_WHAT IS EXPECTED_. List each line of the data that holds the word "hydrogen".

++++

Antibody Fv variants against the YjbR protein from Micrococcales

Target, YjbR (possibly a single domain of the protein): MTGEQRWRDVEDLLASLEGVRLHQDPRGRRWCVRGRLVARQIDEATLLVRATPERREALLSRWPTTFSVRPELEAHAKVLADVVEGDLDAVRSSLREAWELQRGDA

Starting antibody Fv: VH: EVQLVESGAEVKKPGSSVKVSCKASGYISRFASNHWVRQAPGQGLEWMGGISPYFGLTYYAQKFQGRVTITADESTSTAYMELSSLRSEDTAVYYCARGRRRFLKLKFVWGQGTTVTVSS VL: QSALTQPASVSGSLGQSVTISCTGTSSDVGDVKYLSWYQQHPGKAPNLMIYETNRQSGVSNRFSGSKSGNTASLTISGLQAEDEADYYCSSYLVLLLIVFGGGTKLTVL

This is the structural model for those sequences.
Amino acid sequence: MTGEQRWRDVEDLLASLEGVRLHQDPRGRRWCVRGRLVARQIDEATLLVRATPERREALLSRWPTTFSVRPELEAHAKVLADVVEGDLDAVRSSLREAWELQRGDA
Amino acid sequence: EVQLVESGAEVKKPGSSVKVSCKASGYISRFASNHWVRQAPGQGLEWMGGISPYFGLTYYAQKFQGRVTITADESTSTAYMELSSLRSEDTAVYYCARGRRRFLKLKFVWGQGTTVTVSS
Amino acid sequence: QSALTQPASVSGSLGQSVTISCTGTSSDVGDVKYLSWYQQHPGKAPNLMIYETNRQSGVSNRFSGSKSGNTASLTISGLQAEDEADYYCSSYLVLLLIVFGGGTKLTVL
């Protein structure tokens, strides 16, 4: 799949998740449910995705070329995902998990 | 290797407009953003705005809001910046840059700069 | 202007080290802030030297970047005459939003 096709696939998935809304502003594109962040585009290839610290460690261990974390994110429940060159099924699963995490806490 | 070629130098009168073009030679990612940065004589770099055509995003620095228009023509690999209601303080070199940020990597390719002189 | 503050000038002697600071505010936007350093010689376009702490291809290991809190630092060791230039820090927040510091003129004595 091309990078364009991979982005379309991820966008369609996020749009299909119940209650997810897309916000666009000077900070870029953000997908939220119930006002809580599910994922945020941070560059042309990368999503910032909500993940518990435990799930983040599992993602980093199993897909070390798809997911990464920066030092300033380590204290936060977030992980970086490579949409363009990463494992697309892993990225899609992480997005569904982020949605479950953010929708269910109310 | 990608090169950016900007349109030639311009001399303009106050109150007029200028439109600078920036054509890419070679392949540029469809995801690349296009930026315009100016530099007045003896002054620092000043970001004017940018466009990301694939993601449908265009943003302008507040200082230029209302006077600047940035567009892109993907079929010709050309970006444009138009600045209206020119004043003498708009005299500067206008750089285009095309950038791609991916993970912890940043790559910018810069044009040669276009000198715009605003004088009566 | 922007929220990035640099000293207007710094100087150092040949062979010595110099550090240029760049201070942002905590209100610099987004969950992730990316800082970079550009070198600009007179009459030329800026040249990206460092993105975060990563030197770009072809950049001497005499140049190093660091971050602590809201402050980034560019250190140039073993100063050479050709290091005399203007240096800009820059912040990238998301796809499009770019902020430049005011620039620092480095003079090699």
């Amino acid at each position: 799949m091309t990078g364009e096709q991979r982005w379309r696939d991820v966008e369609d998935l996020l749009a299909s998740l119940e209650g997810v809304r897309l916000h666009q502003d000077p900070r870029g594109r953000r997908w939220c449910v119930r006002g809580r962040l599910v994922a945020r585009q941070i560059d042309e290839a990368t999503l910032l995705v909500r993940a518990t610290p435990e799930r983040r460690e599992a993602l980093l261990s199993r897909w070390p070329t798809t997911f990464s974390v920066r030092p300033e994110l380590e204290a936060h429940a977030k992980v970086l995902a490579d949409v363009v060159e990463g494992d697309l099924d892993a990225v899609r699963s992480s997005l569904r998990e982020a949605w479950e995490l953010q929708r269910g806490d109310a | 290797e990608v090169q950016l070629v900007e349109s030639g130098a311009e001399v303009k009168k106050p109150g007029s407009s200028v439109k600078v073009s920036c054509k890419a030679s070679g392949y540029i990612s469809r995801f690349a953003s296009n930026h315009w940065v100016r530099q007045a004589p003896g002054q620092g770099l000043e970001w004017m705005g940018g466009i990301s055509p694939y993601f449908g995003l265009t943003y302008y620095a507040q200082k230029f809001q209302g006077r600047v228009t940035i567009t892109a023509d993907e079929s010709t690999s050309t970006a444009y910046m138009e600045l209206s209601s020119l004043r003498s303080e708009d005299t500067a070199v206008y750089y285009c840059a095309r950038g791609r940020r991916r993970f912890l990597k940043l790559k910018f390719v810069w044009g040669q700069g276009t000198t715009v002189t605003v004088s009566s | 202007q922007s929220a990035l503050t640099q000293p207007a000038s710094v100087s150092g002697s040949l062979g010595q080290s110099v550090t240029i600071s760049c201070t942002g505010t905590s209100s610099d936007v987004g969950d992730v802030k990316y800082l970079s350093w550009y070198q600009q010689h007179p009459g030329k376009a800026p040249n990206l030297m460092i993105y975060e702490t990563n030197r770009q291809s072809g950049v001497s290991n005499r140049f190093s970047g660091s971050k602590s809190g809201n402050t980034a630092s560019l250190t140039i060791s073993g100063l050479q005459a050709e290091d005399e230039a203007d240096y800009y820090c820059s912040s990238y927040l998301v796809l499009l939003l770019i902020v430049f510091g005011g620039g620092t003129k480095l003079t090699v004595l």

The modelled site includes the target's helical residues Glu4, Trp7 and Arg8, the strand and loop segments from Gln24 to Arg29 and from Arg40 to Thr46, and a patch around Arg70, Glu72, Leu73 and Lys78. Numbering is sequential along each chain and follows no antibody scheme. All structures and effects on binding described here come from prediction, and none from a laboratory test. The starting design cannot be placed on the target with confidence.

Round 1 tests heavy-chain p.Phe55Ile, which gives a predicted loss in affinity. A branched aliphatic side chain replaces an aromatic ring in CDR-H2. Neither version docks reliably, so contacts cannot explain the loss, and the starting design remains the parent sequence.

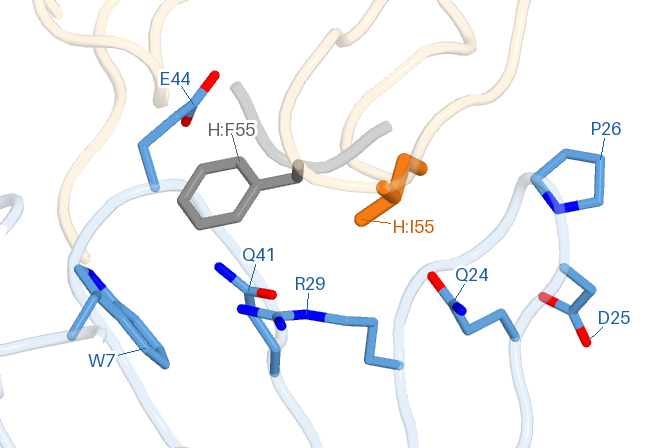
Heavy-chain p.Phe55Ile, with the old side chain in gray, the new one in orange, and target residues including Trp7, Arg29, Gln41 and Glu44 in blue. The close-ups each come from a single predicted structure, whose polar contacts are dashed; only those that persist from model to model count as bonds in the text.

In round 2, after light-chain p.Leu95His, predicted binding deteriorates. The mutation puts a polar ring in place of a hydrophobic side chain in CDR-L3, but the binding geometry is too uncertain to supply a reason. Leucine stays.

++++

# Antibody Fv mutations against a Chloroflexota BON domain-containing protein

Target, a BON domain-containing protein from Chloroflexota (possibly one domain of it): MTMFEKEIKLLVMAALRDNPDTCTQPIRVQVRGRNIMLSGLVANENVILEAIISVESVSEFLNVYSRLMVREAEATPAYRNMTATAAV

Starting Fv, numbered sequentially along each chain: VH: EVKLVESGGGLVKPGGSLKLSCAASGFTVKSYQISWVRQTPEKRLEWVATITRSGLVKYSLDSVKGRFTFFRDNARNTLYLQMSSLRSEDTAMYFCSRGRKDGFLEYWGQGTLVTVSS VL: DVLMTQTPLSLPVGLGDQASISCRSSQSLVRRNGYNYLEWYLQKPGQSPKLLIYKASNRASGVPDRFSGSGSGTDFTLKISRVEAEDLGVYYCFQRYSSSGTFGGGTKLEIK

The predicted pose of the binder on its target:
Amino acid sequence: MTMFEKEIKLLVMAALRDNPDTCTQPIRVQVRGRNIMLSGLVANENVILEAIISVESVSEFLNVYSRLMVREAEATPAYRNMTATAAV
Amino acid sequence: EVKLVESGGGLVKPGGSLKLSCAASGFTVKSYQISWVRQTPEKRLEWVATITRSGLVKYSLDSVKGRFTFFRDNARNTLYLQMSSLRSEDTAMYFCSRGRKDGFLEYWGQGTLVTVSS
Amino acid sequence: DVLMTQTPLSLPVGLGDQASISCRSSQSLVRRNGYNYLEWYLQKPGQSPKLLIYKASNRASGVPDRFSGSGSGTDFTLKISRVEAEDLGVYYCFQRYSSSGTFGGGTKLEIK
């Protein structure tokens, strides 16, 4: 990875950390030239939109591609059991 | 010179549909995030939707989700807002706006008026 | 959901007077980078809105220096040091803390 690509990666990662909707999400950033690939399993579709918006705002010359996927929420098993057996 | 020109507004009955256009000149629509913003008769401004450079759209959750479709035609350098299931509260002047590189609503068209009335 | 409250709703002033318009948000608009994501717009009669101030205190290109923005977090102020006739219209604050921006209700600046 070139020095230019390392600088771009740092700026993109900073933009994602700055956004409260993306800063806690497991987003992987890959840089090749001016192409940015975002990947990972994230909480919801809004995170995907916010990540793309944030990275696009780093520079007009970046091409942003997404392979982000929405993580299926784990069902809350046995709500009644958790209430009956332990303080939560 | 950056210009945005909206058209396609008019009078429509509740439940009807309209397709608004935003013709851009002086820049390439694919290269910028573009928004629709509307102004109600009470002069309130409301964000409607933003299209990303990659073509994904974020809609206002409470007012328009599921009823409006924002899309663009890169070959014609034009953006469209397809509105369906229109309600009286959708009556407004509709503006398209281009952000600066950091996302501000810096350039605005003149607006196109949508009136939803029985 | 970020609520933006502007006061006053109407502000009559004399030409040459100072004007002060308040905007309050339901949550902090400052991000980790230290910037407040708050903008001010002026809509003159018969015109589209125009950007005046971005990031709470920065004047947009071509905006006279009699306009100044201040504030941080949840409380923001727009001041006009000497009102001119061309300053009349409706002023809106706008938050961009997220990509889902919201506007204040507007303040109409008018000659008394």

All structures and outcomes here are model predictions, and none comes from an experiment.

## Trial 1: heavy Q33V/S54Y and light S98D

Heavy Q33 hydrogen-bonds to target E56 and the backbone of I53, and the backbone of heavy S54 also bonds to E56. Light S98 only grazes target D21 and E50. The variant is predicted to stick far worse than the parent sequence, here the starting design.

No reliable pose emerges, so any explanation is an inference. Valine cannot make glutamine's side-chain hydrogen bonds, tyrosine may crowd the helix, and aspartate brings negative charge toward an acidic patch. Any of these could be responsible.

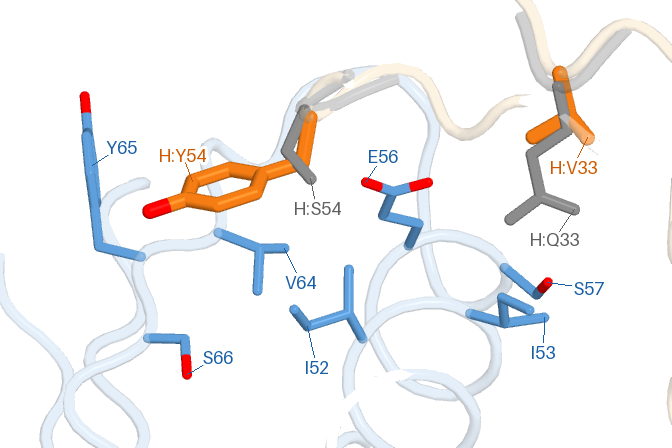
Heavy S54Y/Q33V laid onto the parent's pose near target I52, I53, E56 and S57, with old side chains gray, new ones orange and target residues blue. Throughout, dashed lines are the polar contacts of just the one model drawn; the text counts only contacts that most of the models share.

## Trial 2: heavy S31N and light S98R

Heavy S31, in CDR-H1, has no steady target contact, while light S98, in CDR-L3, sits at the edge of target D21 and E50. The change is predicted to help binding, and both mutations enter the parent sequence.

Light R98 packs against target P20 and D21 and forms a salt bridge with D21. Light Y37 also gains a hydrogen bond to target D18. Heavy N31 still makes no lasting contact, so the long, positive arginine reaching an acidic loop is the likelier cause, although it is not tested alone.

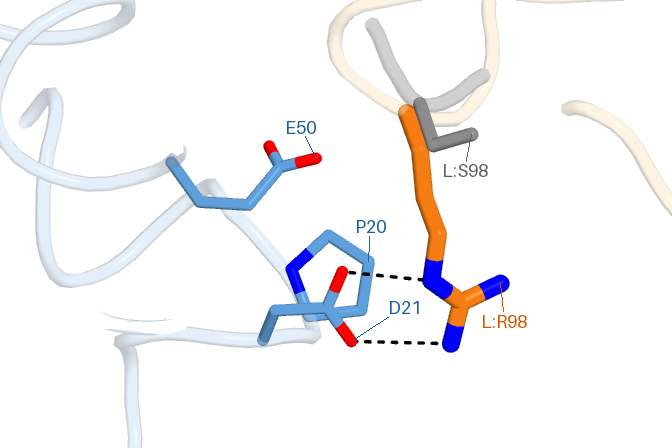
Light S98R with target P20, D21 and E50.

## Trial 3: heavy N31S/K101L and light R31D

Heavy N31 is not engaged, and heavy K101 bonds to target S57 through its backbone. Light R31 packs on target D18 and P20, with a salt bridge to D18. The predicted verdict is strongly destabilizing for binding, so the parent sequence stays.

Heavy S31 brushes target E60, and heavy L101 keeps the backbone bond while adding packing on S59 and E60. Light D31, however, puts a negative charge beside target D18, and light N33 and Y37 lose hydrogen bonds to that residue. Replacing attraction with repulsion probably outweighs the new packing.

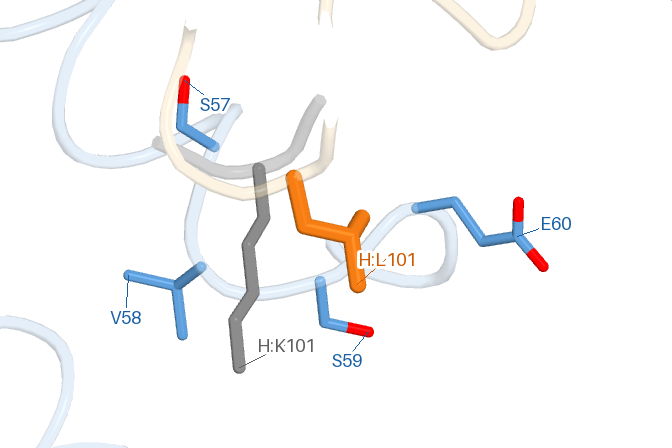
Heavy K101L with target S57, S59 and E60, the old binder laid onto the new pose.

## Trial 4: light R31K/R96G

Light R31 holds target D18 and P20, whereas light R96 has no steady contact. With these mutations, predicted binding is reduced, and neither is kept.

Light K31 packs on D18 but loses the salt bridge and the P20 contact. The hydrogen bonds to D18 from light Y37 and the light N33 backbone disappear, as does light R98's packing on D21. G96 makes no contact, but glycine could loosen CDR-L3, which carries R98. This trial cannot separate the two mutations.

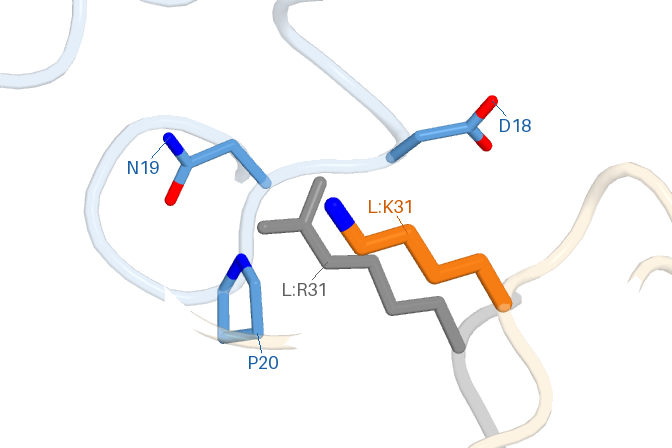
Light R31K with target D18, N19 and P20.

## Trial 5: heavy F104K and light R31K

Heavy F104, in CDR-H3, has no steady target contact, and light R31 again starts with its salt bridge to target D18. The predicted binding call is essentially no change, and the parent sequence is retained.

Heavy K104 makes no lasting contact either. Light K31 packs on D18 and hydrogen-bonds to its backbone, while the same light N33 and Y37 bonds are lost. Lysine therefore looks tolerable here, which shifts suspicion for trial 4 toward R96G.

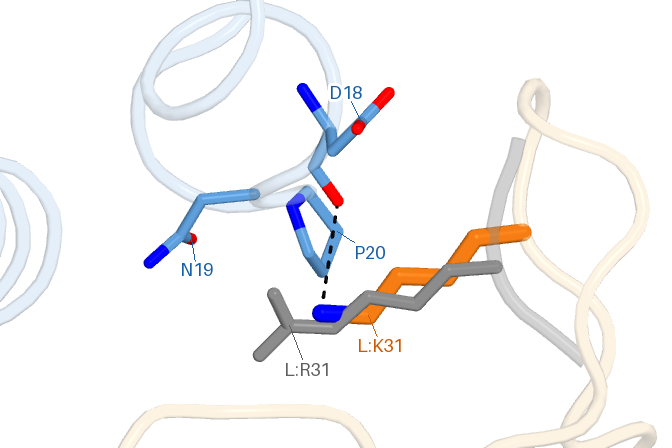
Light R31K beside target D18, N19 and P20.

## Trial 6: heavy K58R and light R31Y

++++

_SOLUTION FOR THIS PROBLEM_.
Heavy Q33 hydrogen-bonds to target E56 and the backbone of I53, and the backbone of heavy S54 also bonds to E56. Light S98 only grazes target D21 and E50. The variant is predicted to stick far worse than the parent sequence, here the starting design.
No reliable pose emerges, so any explanation is an inference. Valine cannot make glutamine's side-chain hydrogen bonds, tyrosine may crowd the helix, and aspartate brings negative charge toward an acidic patch. Any of these could be responsible.
Light R98 packs against target P20 and D21 and forms a salt bridge with D21. Light Y37 also gains a hydrogen bond to target D18. Heavy N31 still makes no lasting contact, so the long, positive arginine reaching an acidic loop is the likelier cause, although it is not tested alone.
Heavy S31 brushes target E60, and heavy L101 keeps the backbone bond while adding packing on S59 and E60. Light D31, however, puts a negative charge beside target D18, and light N33 and Y37 lose hydrogen bonds to that residue. Replacing attraction with repulsion probably outweighs the new packing.
Light K31 packs on D18 but loses the salt bridge and the P20 contact. The hydrogen bonds to D18 from light Y37 and the light N33 backbone disappear, as does light R98's packing on D21. G96 makes no contact, but glycine could loosen CDR-L3, which carries R98. This trial cannot separate the two mutations.
Heavy K104 makes no lasting contact either. Light K31 packs on D18 and hydrogen-bonds to its backbone, while the same light N33 and Y37 bonds are lost. Lysine therefore looks tolerable here, which shifts suspicion for trial 4 toward R96G.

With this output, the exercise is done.